(Records excerpted from a collection)
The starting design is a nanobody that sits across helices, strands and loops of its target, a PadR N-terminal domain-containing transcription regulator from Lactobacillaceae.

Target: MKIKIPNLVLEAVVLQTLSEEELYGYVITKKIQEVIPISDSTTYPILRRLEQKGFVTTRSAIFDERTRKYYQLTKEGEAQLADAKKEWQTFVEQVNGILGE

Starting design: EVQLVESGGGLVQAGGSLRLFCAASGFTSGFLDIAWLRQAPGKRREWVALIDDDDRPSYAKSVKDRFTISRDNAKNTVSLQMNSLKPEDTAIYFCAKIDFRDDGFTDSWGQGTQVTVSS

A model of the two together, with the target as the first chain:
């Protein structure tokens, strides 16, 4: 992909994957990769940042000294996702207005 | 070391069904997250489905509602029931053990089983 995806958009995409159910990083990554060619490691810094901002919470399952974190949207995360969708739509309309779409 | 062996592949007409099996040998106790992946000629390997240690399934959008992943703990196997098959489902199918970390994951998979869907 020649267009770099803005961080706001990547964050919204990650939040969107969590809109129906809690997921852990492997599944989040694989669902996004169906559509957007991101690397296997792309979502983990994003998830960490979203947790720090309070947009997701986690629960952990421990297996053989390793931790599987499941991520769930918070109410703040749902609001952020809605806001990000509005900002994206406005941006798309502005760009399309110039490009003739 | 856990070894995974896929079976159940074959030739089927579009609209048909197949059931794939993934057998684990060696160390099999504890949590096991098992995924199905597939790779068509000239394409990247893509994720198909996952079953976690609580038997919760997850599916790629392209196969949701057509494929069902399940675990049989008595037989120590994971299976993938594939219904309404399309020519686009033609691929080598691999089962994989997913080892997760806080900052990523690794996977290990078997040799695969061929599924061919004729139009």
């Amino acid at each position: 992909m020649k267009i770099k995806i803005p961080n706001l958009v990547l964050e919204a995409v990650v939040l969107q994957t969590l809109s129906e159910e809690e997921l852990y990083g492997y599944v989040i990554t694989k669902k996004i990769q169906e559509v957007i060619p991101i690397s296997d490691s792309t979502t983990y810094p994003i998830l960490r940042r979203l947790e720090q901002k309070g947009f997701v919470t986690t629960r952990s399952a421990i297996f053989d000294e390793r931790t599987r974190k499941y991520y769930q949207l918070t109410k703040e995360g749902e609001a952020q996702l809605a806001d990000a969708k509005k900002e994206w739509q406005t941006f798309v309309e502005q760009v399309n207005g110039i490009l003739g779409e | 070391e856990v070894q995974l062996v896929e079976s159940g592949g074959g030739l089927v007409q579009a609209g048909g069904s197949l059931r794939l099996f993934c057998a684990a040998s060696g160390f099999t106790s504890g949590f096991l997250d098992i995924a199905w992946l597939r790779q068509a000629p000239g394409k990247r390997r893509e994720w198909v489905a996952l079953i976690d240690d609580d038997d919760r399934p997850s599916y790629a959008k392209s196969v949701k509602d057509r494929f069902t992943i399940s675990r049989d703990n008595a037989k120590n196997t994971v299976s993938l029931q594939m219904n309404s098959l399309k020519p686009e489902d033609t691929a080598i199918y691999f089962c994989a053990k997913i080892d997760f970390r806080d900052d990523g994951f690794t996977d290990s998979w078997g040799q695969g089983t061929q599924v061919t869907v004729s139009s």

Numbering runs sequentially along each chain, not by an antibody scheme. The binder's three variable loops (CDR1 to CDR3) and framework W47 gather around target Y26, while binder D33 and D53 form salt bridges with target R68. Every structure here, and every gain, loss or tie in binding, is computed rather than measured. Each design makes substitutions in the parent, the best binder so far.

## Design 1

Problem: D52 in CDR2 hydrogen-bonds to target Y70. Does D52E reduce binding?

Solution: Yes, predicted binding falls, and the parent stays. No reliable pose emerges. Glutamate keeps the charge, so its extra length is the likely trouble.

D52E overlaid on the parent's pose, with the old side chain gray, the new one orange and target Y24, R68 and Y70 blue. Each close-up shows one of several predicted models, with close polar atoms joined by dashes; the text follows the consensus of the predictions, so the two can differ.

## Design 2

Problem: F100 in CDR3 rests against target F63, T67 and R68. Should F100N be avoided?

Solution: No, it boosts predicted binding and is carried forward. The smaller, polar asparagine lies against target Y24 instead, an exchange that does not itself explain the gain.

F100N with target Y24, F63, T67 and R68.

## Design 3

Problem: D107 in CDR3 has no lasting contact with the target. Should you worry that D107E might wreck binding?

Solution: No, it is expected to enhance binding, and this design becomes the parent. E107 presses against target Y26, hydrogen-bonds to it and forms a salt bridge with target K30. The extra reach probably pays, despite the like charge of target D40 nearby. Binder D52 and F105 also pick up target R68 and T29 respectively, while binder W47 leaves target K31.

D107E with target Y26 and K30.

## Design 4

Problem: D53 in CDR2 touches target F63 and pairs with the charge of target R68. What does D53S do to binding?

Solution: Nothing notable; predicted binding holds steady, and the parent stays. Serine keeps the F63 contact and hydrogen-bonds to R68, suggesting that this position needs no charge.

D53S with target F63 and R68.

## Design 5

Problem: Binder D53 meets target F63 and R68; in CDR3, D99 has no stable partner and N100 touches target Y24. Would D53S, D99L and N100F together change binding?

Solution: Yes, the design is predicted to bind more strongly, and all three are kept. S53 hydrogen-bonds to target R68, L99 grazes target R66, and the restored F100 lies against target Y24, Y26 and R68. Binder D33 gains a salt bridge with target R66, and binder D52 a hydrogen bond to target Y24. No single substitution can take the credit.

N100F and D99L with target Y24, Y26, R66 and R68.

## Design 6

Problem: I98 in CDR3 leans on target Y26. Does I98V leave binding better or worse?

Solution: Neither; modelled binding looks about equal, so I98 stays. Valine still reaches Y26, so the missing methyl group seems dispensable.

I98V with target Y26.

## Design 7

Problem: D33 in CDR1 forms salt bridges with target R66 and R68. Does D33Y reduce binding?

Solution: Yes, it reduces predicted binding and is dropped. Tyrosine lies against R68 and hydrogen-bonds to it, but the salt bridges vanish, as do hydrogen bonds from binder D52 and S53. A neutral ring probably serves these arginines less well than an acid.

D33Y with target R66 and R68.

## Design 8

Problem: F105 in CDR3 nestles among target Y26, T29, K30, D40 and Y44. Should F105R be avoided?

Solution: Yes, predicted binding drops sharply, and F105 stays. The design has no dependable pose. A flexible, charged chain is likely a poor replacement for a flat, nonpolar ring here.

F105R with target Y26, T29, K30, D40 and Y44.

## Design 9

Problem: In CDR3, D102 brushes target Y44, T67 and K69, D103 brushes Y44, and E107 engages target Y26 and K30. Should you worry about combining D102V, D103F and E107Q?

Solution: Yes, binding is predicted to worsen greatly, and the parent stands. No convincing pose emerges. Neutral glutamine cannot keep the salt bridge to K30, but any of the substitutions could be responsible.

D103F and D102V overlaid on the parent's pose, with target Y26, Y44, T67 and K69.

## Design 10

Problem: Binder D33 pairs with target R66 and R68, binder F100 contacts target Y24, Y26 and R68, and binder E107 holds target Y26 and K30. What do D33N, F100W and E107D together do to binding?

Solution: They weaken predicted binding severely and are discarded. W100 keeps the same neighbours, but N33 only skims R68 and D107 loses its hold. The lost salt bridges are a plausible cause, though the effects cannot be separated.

(TASK DIRECTIONS) Scan the entries above and report the number of lines that contain the word "pose", with no added text.

(YOUR SOLUTION) 5